The Storming of Plancenoit by Ludwig Elsholtz

The Prussians attack Plancenoit by Adolf Northern

My Completed 200mm Imperial Guard Bust by CGS Military Figures (sculpted by Carl Reid)

Sunday, 27 October 2013

Imperial Guard 1815

Further progress

This is getting nearer tothe finish line now. I have painted the eagle using a combination of Vallejo Brass, Rose Gold (powder) mmixed with Vallejo satin varnish and Vallejo Burnt Umber and Black.
I have attached the head and re-worked the blanket roll a little. The next stage will be the weathering of the uniform and flag.

Wednesday, 23 October 2013

Imperial Guard 1815

Continuing with the flag and knapsack

Some progress has been made over the last two days with the flag and the knapsack receiving some attention. For the gold colour on the flag detail I have used Vallejo Leather Brown and Yellow Ochre for the base colour, highlighted by adding further Yellow Ochre and then adding White for further highlights.
Knapsack is done using Jo Sonjas Red Earth and Raw Sienna 50/50 mix with Jaune Brilliant added for highlights and Burnt Umber added for shades. The roll at the top is considered (by me) to be a blanket roll and not a Greatcoat, as the Greatcoat is being worn. I prefer this option for a couple of reasons, first it fits in with the seasoned campaigner utilising all available resources and secondly it adds another colour dimension to the piece. I have used a grey base and added a mix of highlights using Raw Umber, Paynes Grey and Raw Sienna with additional hights created by adding Jaune Brilliant to each mix, some more work still to do on this.

Wednesday, 16 October 2013

Imperial Guard 1815

Continuing with the face, Greatcoat and flag

A fair amount of progress since my last post.
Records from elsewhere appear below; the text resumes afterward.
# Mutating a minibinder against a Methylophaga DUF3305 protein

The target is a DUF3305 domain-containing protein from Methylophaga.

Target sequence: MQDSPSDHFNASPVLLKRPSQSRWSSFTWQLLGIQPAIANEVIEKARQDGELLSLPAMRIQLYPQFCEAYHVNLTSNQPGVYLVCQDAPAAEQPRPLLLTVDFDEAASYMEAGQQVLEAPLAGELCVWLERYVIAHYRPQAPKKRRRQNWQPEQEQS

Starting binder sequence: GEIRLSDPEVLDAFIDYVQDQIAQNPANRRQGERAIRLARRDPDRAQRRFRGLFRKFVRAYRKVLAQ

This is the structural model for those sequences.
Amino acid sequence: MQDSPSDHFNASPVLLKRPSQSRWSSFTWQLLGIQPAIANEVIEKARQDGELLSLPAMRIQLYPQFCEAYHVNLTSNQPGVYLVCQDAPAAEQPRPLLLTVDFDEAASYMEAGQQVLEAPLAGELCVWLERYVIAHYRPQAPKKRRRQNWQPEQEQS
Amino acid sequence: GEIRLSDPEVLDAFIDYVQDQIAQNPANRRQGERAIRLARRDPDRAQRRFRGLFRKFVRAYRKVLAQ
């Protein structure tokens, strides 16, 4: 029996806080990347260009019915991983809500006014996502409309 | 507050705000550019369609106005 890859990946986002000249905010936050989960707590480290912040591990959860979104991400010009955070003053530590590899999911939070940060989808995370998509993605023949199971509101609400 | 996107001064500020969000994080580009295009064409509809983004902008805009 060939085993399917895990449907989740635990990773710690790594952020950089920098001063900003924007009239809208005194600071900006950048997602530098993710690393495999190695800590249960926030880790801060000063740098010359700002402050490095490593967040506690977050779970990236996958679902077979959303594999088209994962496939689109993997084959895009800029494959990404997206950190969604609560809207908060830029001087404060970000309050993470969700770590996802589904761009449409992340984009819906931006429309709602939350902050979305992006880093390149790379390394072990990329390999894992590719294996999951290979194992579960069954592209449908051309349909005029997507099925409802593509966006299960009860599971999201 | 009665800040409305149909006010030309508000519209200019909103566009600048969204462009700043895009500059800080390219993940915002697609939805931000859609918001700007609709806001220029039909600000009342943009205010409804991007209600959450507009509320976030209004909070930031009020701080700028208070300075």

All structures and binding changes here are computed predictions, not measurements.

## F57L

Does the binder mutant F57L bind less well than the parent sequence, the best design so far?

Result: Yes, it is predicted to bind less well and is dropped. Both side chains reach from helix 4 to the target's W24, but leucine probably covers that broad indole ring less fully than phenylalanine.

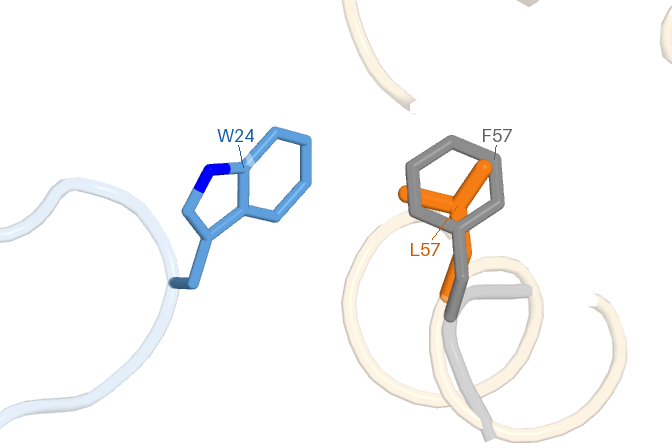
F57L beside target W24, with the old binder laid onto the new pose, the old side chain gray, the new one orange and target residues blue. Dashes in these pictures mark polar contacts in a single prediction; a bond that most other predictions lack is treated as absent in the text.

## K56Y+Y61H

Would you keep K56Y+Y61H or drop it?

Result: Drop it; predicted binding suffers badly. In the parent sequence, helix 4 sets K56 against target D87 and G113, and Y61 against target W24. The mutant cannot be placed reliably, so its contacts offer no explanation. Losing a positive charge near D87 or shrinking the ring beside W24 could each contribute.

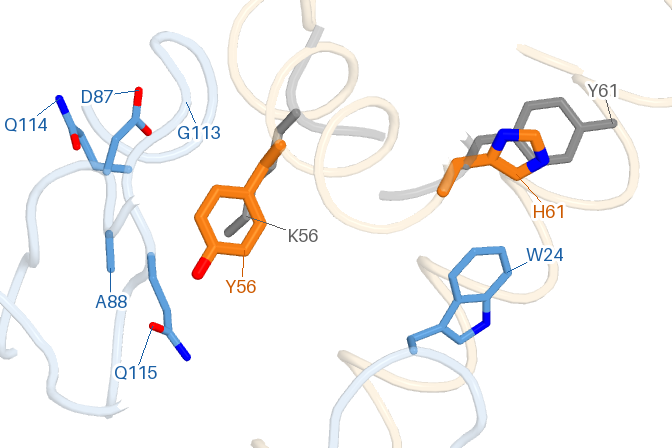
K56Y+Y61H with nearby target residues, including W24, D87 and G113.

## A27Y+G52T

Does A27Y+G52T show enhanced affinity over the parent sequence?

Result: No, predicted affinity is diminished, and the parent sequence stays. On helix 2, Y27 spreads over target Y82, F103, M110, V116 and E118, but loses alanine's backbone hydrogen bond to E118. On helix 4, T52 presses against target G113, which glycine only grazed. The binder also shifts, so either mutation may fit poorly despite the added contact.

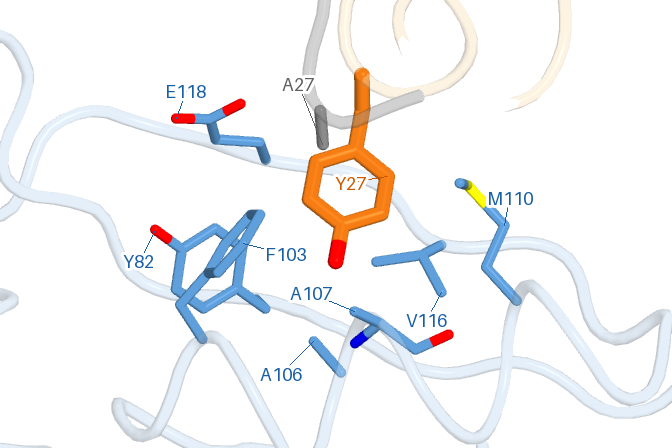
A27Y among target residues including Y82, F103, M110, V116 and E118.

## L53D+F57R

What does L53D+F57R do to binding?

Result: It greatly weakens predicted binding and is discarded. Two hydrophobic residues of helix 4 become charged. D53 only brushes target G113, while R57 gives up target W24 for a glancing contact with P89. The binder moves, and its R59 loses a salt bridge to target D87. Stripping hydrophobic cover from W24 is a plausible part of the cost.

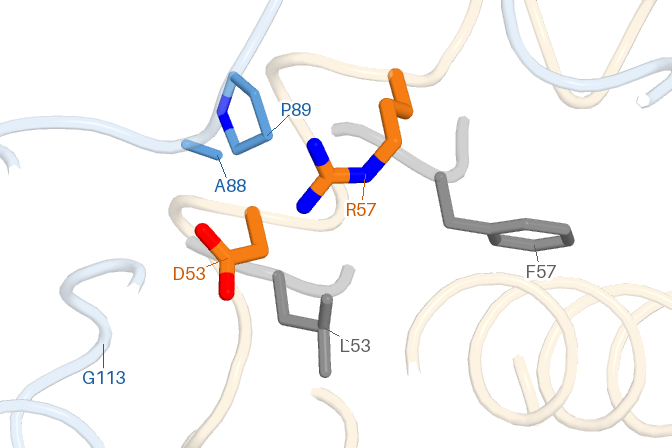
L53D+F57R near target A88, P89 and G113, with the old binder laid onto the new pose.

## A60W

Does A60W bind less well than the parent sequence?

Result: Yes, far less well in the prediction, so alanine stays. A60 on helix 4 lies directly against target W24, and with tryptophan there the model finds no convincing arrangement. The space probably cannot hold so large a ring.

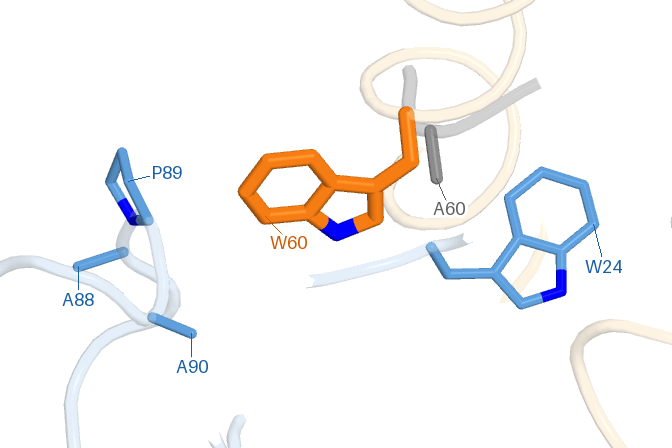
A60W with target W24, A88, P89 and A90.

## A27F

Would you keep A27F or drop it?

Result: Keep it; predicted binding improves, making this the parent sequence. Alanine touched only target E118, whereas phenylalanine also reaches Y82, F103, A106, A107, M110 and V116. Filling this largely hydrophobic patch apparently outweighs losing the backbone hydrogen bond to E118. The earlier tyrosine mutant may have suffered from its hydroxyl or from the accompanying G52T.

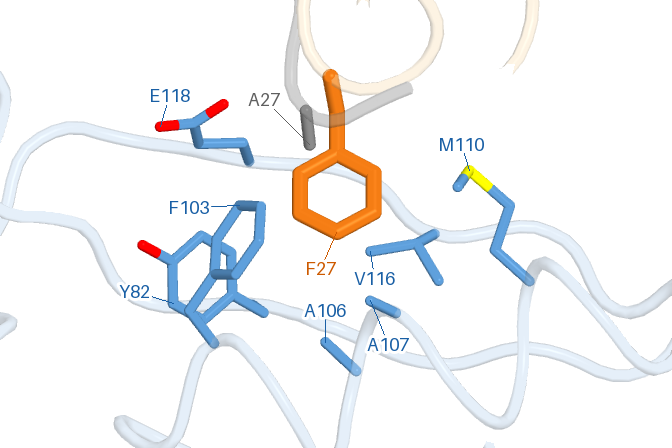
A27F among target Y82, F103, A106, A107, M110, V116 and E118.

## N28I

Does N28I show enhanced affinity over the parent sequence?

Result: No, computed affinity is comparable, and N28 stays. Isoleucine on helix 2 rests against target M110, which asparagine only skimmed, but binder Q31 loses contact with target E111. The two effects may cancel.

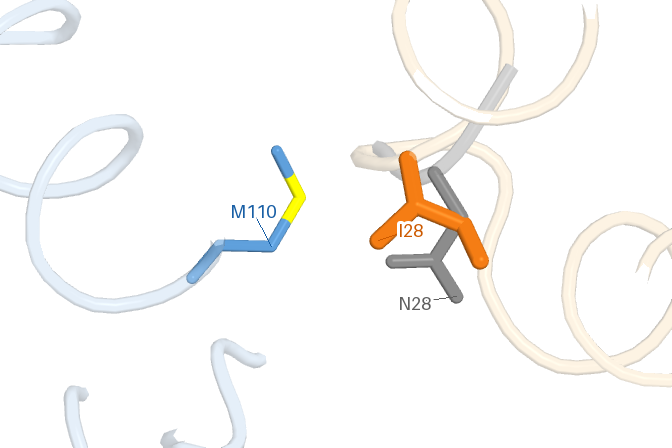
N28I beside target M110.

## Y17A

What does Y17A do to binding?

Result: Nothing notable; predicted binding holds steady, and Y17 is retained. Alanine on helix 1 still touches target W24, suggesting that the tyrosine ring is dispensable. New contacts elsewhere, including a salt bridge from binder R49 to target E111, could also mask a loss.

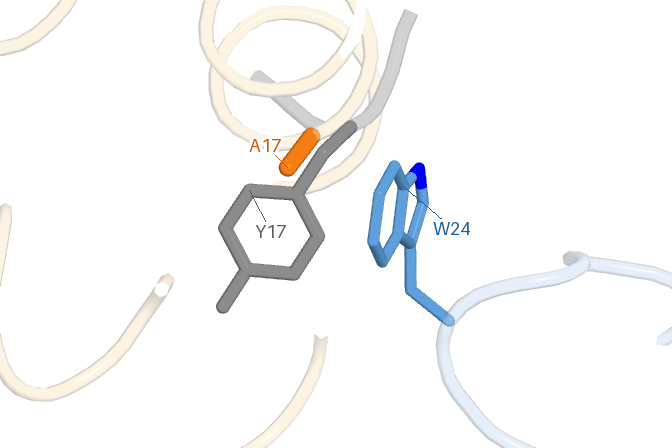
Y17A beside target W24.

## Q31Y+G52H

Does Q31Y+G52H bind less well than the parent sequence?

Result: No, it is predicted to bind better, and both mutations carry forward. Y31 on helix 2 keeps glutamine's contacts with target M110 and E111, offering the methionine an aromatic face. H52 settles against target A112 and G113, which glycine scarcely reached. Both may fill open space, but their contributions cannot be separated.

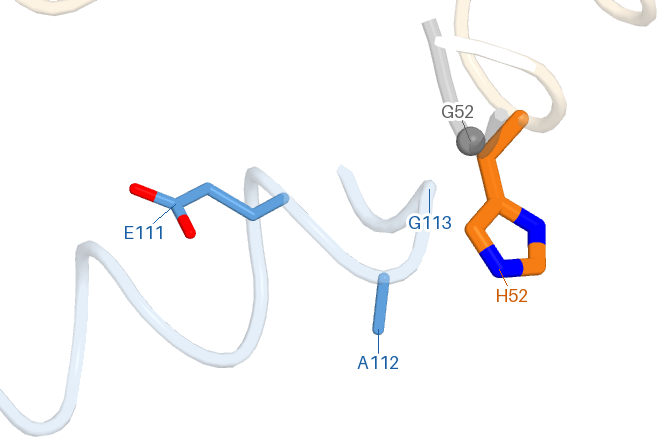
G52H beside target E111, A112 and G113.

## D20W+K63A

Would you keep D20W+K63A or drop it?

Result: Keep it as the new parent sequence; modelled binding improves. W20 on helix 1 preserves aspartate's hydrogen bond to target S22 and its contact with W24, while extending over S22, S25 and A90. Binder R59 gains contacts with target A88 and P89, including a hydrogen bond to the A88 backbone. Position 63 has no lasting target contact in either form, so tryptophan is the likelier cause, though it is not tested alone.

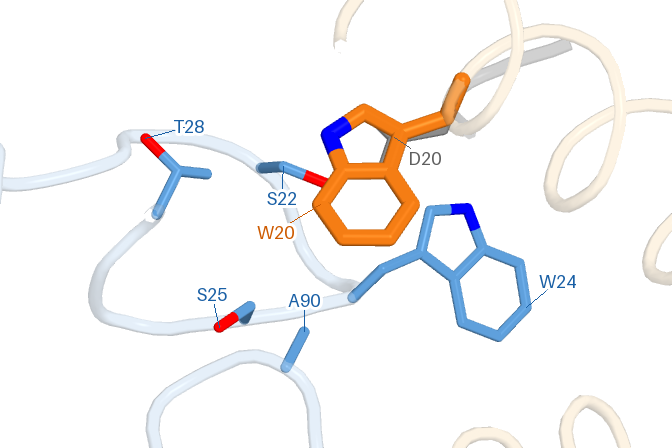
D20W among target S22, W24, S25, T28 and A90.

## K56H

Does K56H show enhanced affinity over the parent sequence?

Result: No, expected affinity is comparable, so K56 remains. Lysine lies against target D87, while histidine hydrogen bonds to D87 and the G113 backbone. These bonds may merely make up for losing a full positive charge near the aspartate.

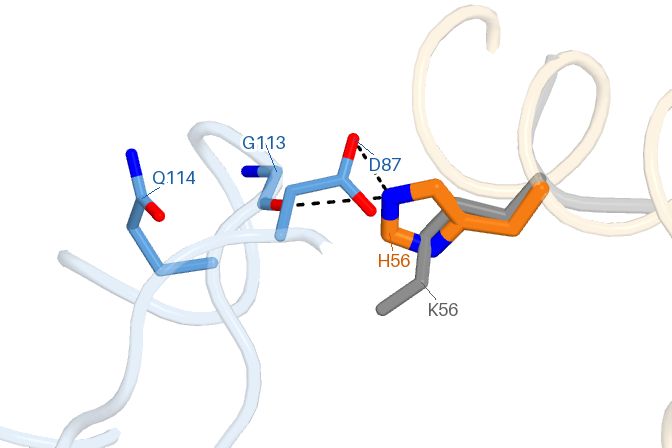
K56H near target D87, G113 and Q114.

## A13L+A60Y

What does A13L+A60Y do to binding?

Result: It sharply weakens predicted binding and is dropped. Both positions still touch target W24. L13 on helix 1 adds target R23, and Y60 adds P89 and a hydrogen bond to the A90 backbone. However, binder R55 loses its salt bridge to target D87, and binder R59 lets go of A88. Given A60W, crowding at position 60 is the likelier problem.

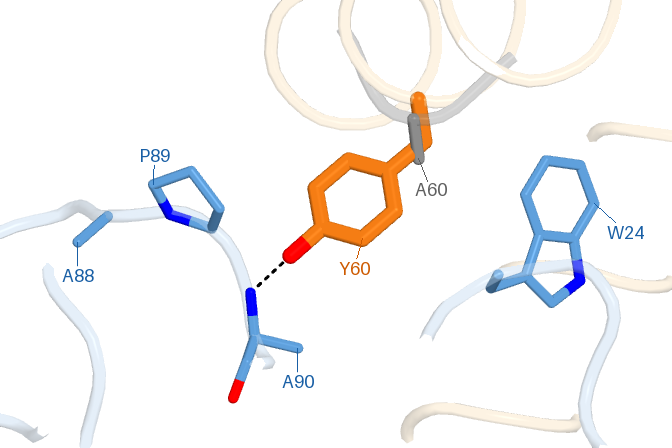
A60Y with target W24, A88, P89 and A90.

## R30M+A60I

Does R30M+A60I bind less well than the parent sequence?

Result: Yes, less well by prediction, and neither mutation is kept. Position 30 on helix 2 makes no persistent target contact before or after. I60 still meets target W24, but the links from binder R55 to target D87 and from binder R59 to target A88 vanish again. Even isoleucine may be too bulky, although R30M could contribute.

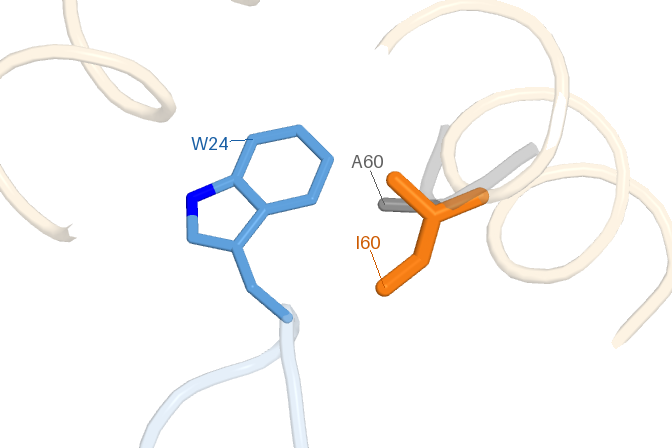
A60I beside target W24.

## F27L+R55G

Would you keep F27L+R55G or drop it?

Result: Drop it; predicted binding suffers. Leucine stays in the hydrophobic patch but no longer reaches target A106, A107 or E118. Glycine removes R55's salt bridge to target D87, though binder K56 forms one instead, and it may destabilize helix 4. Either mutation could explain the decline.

Face, hair and Bearskin have been taken to near completion using the Jo Sonjas.

Here is the paint mix that I used for the face

The hands were painted next using the same flesh mix

Following on from there the Greatcoat has been rendered using a base of Jo Sonja Paynes Grey with French Blue, Medium Ultramarine and Naples Yellow used to create highlights and Blue Violet and Carbon Black for the shades.

In these pictures it looks a little bright. I do intend to darken it down as I will be going for a dirty and worn look.

In this next shot I have begun to dull it down a little using a wash over the entire (blue) area of Paynes Grey thinned with Vallejo Matt Medium and water mixed 50/50 with just 3 or 4 specks of the Paynes Grey. It's still quite subtle at this stage.
This process will continue when I begin to "dirty up" the uniform and flag using a variety of browns.

Here with more work done to the straps and the white and red areas of the flag.

Thursday, 3 October 2013

Imperial Guard 1815

Face Painting

Having pre-highlighted through the airbrush I have pushed on with the face painting using 9 different flesh tones mixed with Jo Sonjas. Firstly generating 3 tints of mid tone using Norwegian Orange, White, Raw Sienna and Naples Yellow and adjusting by adding more white for the lightest and adding Burnt Sienna for the darker. The same was done for the 3 tints of light tones by working from the darkest and adding more Naples Yellow and White. The 3 tints of Greyed tone was achieved by using the same mid tone mix and adding Raw Umber, Hookers Green and Paines Grey to the mix in varying amounts. Warmer areas were created by adding Alizarin Crimson, Plum Pink and Cadmium Scarlet to the middle mid tone mix.

The pictures are after about 2-2.5 hours work and still require more refining but it's definately taking shape.